The content of Poet to Poet could have actually formed an excellent basis for an engaging study of the relationship between the two men. Their relationship was, after all, a prime example of the platonic love between men that existed in so many writers of this post-Victorian age. They had a deep sensual heterosexual connection to each other (as did Thomas with Frost), and in these letters is the material to explore that in a clear and engaged narrative.
But this is not the only angle from which Thomas remains a stranger to us. From the letters of Edward Thomas, the man who pioneered psychoanalytic poetry in the modern post-Freudian sense (seeking to cure his lifelong bouts of depression, Thomas dabbled in the new fad of psychoanalysis in 1912 and this fed into his burgeoning poetic voice), we should be delving deep and returning to the surface with gleaming pearls. As one of the most significant minds of his generation to tackle environmental issues, Thomas’ letters should be illuminating, rather than a litany of proposed countryside walks. As a poetic visionary, at his best comfortable in the company of Yeats, we should be able to read some lyrical prose that turns autumn leaves green. But we find none of these potential treats. When Philip Roth first read the recently published volume of Saul Bellow’s collected correspondence he commented that it was like discovering a lost masterpiece from the man. Although one-sided, and very often trivial in content, Bellow’s letters are lyrically superb, evidence of a being who was a writer to his very soul. Thomas’ letters to de la Mare often have the mark of a man in the course of his million words, less concerned with composition and more with relaying his point to an absent friend.
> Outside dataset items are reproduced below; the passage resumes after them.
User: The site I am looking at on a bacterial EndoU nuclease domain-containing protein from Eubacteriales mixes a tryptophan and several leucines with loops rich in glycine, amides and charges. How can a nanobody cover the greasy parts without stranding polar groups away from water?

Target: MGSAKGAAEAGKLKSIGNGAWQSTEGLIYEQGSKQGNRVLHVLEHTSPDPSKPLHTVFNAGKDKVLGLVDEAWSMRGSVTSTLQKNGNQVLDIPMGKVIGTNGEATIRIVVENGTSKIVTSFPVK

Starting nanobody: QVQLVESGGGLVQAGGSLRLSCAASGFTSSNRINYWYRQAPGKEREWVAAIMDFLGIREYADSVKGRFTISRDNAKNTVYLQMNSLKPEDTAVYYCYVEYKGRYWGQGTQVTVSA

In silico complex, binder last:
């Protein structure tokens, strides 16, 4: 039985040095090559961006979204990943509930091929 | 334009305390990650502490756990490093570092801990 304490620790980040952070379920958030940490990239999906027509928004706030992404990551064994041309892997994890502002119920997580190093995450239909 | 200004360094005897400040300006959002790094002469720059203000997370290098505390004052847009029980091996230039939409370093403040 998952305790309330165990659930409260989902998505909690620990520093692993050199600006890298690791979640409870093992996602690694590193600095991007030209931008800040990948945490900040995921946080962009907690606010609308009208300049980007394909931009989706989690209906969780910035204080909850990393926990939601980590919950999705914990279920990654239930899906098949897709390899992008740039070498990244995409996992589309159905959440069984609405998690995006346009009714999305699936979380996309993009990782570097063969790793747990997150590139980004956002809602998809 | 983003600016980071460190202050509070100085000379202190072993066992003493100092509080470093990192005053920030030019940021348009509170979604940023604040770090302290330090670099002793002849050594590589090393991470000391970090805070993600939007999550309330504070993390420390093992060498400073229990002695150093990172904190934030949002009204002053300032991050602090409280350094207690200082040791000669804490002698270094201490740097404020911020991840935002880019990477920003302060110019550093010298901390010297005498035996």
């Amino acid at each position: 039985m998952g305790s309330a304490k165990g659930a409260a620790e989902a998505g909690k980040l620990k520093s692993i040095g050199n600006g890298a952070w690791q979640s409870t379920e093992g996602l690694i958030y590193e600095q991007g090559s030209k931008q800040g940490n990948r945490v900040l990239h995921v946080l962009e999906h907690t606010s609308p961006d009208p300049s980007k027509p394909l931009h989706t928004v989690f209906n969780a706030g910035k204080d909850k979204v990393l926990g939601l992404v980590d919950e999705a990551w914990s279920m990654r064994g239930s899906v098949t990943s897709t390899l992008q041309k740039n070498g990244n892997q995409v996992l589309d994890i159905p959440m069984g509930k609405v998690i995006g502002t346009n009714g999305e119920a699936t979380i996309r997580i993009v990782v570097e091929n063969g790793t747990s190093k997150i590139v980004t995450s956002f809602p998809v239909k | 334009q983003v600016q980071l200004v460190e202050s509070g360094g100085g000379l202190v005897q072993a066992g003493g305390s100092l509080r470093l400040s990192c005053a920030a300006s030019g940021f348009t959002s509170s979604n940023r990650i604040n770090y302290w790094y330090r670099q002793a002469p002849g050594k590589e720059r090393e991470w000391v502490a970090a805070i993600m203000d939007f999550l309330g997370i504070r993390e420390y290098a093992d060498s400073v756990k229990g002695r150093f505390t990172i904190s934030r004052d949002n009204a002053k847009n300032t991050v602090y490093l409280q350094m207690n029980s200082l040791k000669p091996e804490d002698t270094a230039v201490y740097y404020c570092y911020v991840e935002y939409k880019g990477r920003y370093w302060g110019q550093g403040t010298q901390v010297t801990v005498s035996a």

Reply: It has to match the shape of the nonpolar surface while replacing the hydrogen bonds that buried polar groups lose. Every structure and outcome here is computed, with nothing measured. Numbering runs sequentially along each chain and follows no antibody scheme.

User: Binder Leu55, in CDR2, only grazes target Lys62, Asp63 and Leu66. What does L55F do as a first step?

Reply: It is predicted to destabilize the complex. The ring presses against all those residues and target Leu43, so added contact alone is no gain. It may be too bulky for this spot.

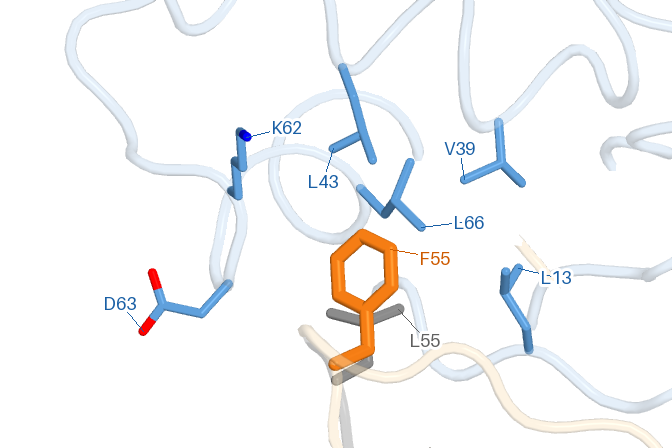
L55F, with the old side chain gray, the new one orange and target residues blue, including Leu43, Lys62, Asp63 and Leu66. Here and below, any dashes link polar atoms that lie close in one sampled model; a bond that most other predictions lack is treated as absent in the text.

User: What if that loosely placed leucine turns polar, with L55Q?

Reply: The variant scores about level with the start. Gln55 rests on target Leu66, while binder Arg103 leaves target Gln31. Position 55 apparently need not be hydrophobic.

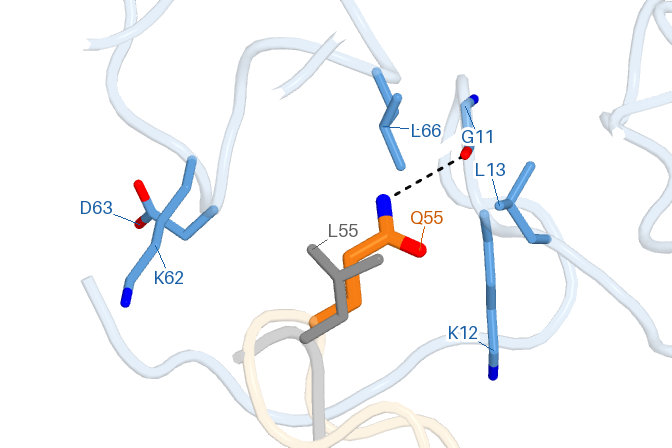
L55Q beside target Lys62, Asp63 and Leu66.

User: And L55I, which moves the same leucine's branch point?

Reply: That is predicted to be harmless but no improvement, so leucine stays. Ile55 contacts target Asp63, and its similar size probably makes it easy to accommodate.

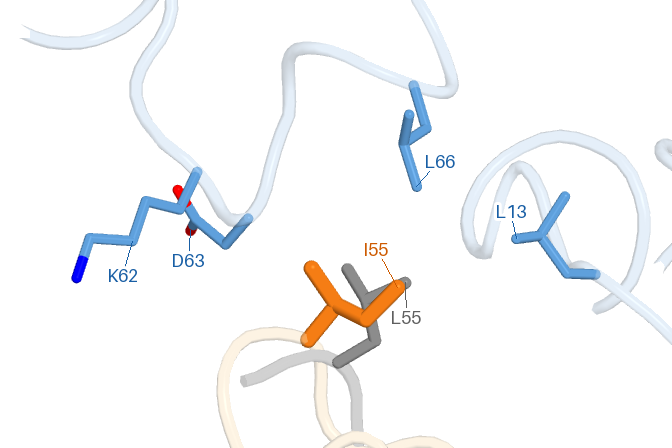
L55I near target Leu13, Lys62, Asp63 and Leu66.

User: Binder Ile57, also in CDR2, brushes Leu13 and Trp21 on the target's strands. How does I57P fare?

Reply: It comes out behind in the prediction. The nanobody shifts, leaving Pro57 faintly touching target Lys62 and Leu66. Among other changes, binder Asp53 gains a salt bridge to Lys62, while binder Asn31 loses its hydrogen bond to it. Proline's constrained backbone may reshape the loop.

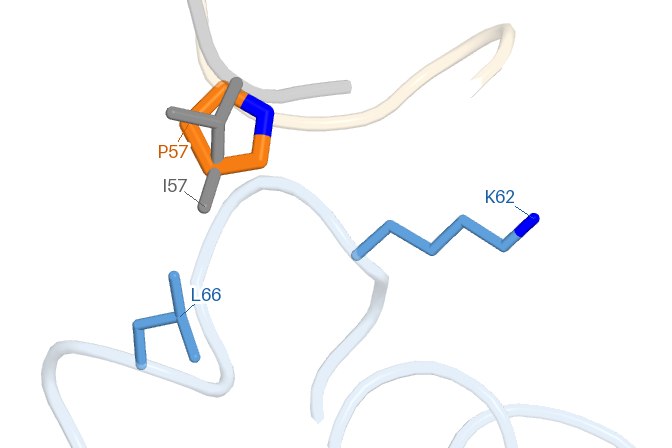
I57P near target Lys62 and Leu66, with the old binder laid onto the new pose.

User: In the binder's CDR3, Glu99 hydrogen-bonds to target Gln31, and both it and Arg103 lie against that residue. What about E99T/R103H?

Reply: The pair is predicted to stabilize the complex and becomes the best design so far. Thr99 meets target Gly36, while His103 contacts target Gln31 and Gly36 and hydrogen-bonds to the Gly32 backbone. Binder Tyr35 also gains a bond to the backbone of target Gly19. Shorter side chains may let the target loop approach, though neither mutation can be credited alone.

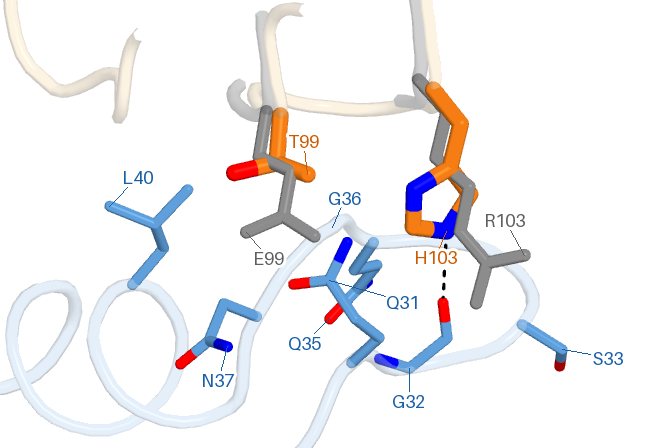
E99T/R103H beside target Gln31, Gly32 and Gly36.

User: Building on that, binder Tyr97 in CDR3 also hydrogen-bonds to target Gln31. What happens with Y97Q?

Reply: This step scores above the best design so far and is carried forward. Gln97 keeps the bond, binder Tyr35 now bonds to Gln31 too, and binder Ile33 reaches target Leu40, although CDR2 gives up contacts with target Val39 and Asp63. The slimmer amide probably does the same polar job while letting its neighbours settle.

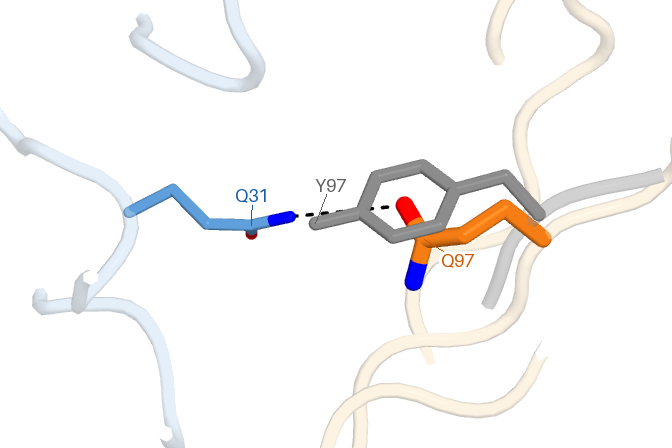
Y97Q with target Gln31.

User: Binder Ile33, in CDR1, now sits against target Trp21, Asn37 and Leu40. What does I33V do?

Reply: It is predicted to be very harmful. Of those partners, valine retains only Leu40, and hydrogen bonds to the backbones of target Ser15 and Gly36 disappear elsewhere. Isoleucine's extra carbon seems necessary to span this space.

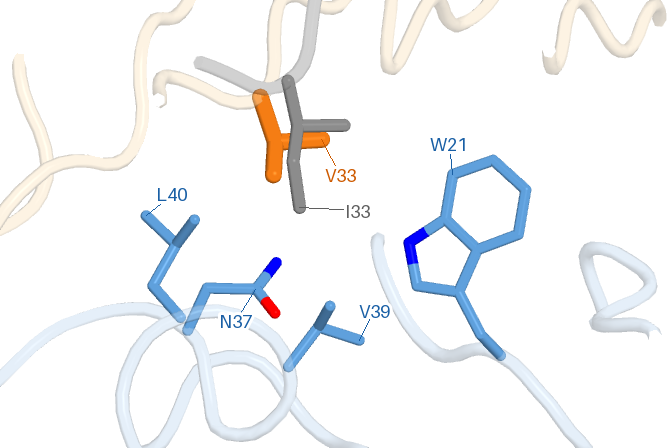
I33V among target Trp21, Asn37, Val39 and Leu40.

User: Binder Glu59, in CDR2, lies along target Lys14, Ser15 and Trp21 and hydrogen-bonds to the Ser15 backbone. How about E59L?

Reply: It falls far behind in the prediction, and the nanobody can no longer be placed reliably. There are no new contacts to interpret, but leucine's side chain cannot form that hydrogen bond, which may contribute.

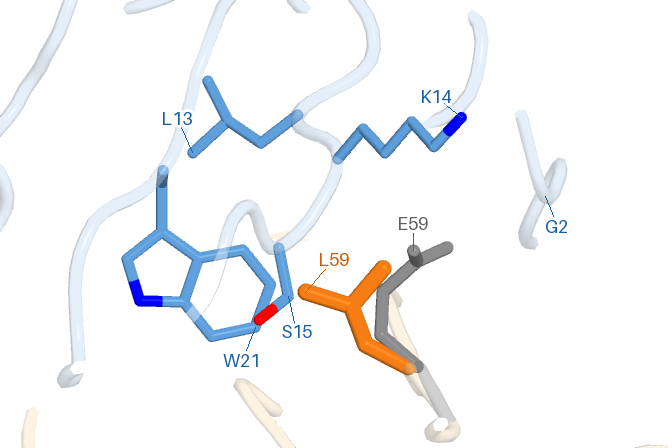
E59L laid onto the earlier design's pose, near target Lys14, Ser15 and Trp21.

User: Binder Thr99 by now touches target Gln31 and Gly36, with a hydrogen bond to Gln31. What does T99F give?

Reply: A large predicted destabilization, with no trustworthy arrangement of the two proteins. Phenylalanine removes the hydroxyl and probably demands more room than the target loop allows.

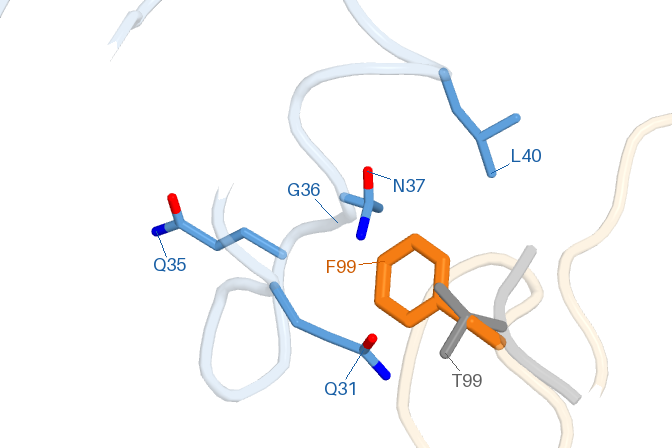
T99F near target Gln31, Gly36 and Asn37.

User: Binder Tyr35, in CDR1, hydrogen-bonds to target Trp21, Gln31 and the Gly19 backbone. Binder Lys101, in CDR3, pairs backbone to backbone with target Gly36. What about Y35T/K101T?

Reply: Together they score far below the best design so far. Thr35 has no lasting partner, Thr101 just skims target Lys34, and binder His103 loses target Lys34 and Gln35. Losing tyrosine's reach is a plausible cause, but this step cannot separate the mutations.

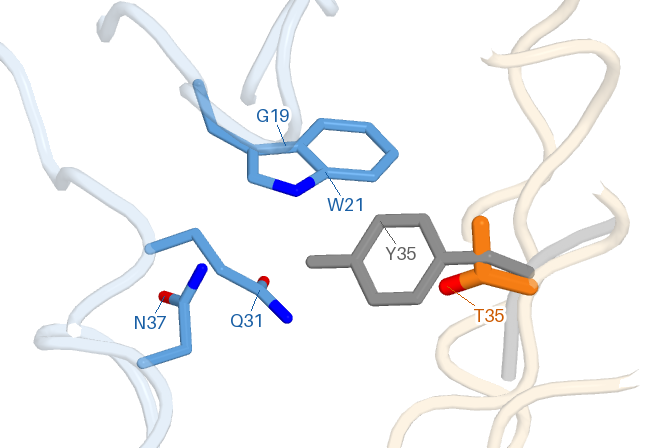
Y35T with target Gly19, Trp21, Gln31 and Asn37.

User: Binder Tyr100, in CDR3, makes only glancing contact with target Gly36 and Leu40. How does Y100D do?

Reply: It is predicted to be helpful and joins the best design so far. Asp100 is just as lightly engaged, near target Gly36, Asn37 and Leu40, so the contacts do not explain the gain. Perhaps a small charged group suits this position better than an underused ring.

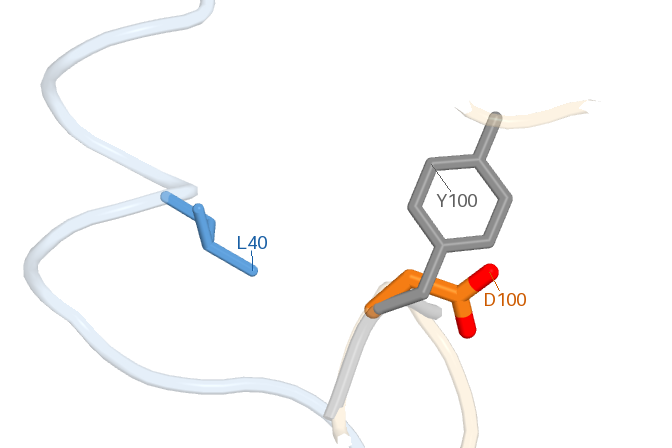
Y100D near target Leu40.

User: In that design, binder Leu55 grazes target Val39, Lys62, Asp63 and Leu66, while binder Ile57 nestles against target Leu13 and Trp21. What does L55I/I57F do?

At the other side of the coin to Bellow’s missives we have the mesmerising Words in Air, the complete correspondence between Elizabeth Bishop and Robert Lowell, perhaps the finest example of epistolary anthologies. In this book we see both the development of a relationship, from distant professional admiration to emotional dependency from across the seas, but also a true understanding of the workings of two of the greatest poets of the century, all footnoted with relevant and warmly delivered, incisive and insightful commentary.
Poet to Poet is evidence of an editor in Judy Kendall who is a proficient researcher and less a teller of tales or diagnostician of the poetic psyche. There needs to be a reason to publish the private correspondence of anyone, a reason beyond mild curiosity; Poet to Poet doesn’t seem to have one.